1. #DayWithoutAWoman”: For Domestic and Low-Wage Workers, the Stakes Are Higher Than Ever
In Glamour, Ai-Jen Poo, the director of the National Domestic Workers Alliance, advocates for participation in the International Women’s Day strikes: “We [women] are nearly half of the entire workforce. And we still provide more than 70 percent of the unpaid family care in the United States. We are also a majority of the consumer base (over 70 percent) in this country. It’s our work and our dollars that create wealth for the winners in this economy—from Uber to Walmart. As much as some of us may like our jobs, we still face pay inequity, lack of respect, discrimination, and harassment, and lack of access to opportunity for advancement and security. […] For women in low-wage jobs like domestic work, the stakes are higher than ever. Women make up two-thirds of the nearly 20 million workers in low-wage jobs—defined as jobs that typically pay $10.10 per hour or less, according to a report from the National Women’s Law Center. Women of color are disproportionately concentrated in low-wage jobs; nearly half of all women in the low-wage workforce are women of color. Home care jobs, for example, are the fastest growing occupation in the economy today, and are overwhelmingly dominated by women, disproportionately women of color and immigrants. Their median annual income? $13,000 per year.”

2. Hands on Their Backs
Anna Julia Cooper Center Communication Intern Mankaprr Conteh writes about the ways in which black girls are pushed out of schools: “[When] educators and law-enforcement see black girls as defiant, they’re likely to respond with eye rolls, impatience, and harsh words. They kick them out of class, like we did Angela, leaving her wandering the halls, sometimes stomping, sometimes crying. They suspend, and even expel girls like her. A black girl may get pulled out of her chair and slammed to the ground by a school-resource officer. And when schools turn black girls away, when they criminalize them in this way, they are then primed to be captured by a criminal justice system hell-bent on locking them up. The grip this system has on black girls is hard to loosen. […] The data say that black girls are five times more likely to be suspended than white girls. That they’re the fastest growing population of students experiencing exclusionary discipline. The Department of Education reported that across the spectrum of disciplinary experiences, from in-school suspension to arrest, black girls are the only girls to be grossly overrepresented. In 2012, they made up 16 percent of girl students, but 42 percent of expulsions.”

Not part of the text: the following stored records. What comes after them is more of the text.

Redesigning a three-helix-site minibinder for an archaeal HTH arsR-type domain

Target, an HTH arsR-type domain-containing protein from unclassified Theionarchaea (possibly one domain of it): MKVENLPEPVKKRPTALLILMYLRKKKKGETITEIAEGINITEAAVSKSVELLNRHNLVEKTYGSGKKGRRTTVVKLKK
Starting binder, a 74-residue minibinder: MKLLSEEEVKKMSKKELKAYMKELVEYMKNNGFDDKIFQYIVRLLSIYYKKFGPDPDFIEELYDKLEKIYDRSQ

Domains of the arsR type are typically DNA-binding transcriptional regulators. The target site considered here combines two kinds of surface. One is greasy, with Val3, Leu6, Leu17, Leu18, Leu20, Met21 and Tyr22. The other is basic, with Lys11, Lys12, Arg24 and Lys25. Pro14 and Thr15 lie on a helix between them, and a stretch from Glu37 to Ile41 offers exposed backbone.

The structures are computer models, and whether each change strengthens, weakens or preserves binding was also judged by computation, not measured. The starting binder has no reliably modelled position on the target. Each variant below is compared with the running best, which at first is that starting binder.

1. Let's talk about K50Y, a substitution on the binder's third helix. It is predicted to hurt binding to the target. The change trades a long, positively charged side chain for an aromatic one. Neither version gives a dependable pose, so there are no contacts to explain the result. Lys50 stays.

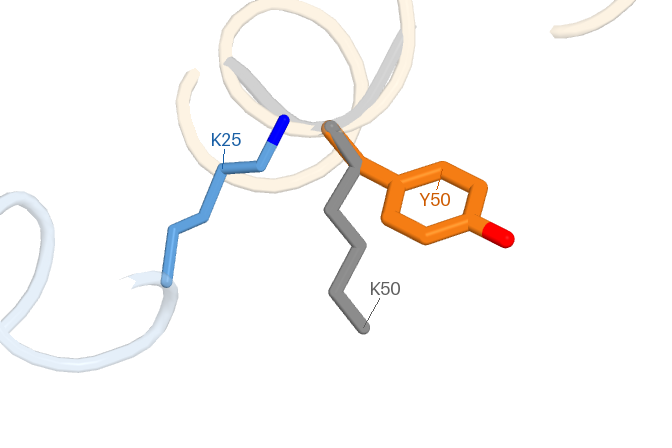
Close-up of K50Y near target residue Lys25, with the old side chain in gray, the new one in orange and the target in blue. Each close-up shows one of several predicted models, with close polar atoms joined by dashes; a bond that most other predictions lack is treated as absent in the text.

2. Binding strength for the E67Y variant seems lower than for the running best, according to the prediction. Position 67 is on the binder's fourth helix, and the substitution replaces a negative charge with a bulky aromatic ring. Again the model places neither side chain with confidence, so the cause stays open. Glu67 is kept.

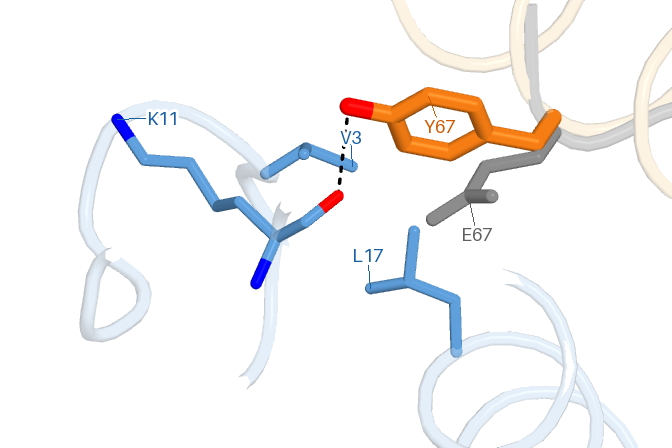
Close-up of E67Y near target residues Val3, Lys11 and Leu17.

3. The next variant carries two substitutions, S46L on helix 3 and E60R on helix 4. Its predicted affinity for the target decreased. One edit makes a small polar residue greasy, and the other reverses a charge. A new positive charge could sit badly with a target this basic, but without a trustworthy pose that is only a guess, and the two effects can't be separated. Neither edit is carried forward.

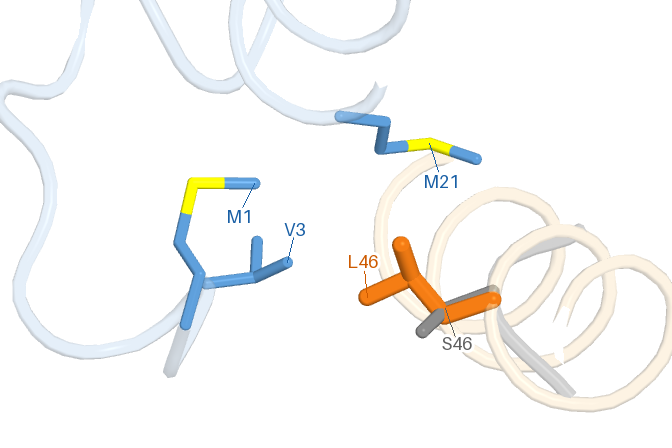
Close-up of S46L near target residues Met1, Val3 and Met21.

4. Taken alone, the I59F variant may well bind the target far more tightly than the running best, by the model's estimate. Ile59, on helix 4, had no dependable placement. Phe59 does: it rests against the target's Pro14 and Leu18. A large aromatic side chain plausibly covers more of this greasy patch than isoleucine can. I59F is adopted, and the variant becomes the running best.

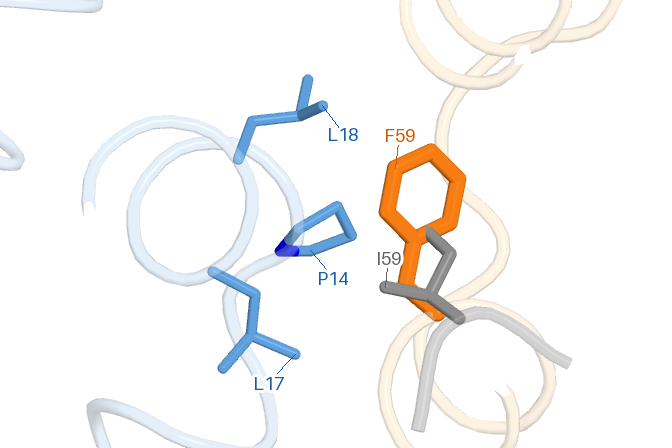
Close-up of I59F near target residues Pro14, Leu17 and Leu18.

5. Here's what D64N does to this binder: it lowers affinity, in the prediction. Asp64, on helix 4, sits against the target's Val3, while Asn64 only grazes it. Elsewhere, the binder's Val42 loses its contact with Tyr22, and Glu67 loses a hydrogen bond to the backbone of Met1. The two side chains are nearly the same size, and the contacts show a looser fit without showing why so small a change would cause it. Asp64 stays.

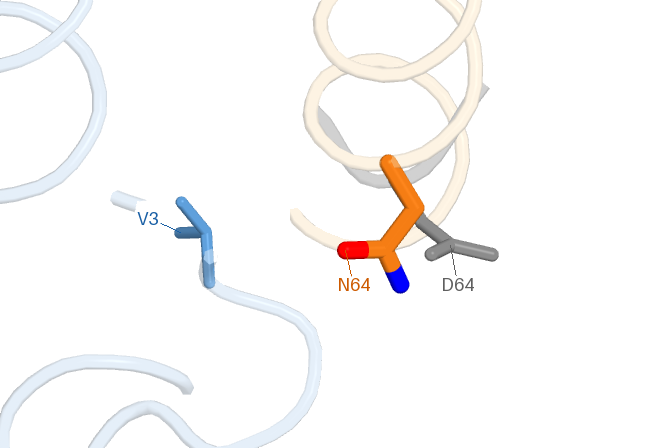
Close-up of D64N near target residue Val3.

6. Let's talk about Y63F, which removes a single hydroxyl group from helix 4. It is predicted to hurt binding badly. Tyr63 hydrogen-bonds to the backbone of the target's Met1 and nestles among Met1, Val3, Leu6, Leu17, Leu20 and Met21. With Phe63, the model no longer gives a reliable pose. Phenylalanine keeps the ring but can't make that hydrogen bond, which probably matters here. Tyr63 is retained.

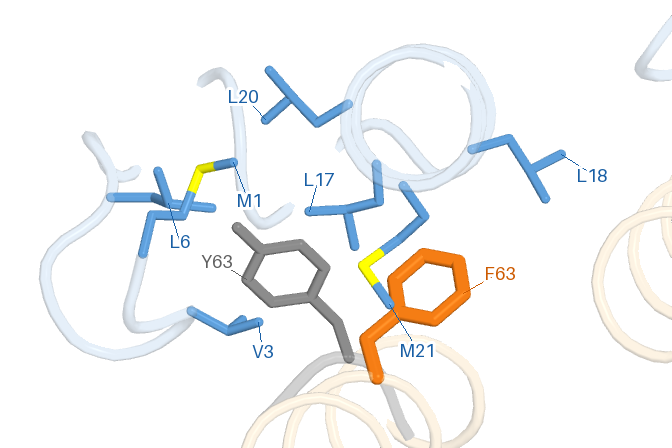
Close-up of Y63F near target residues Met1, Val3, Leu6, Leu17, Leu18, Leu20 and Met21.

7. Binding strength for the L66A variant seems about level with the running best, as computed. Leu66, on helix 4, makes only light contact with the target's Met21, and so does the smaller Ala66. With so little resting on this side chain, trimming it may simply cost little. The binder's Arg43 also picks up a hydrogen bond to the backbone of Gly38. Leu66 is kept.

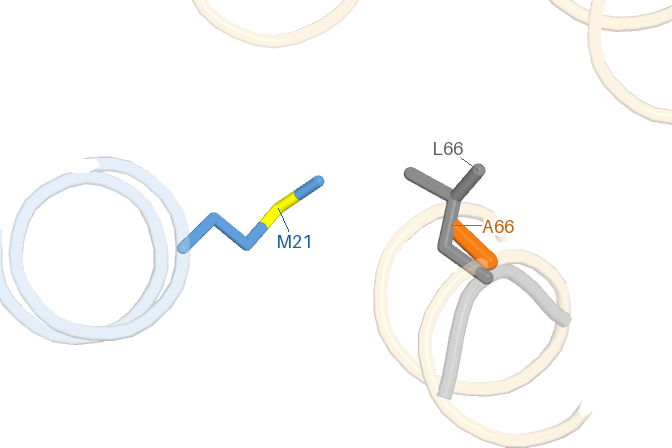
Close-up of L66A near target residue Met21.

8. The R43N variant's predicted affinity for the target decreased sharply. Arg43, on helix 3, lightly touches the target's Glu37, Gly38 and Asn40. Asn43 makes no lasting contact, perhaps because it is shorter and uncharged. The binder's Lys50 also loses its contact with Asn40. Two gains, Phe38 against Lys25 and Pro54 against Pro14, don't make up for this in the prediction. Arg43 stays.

3. The Provocateur Behind Beyoncé, Rihanna, and Issa Rae
For the New Yorker, Alexis Okeowo on director Melina Matsoukas: “Black feminists have often been forced to pick between being politically black or politically female. ‘It’s an unfair struggle that only black women can understand and relate to,’ Matsoukas said. […] As Matsoukas develops an idea for a video, she spends hours browsing online and through art books and magazines, looking for images that resonate. ‘I treat each video like a thesis project,’ she said. Stacks of old sources are piled behind her couch: books by Chimamanda Ngozi Adichie, Noam Chomsky, and C. L. R. James; back issues of Wallpaper; math and science textbooks from college. For the ‘Formation’ video, she found ideas in the work of Toni Morrison, Maya Angelou, and Octavia Butler. She began to conceive scenes of black history, from slavery through Mardi Gras parades and the Rodney King protests. ‘I wanted to show—this is black people,’ she said. ‘We triumph, we suffer, we’re drowning, we’re being beaten, we’re dancing, we’re eating, and we’re still here.’ She wrote out a treatment and sent it to Beyoncé in the middle of the night. Within hours, the singer had written back to say that she loved it. […] Female artists, especially, are drawn to Matsoukas because she guides them in bolder directions, attracting new attention. ‘She has the ability to hit the nervous system,’ Malik Sayeed, a cinematographer who worked on ‘Formation’ and ‘Lemonade,’ said.”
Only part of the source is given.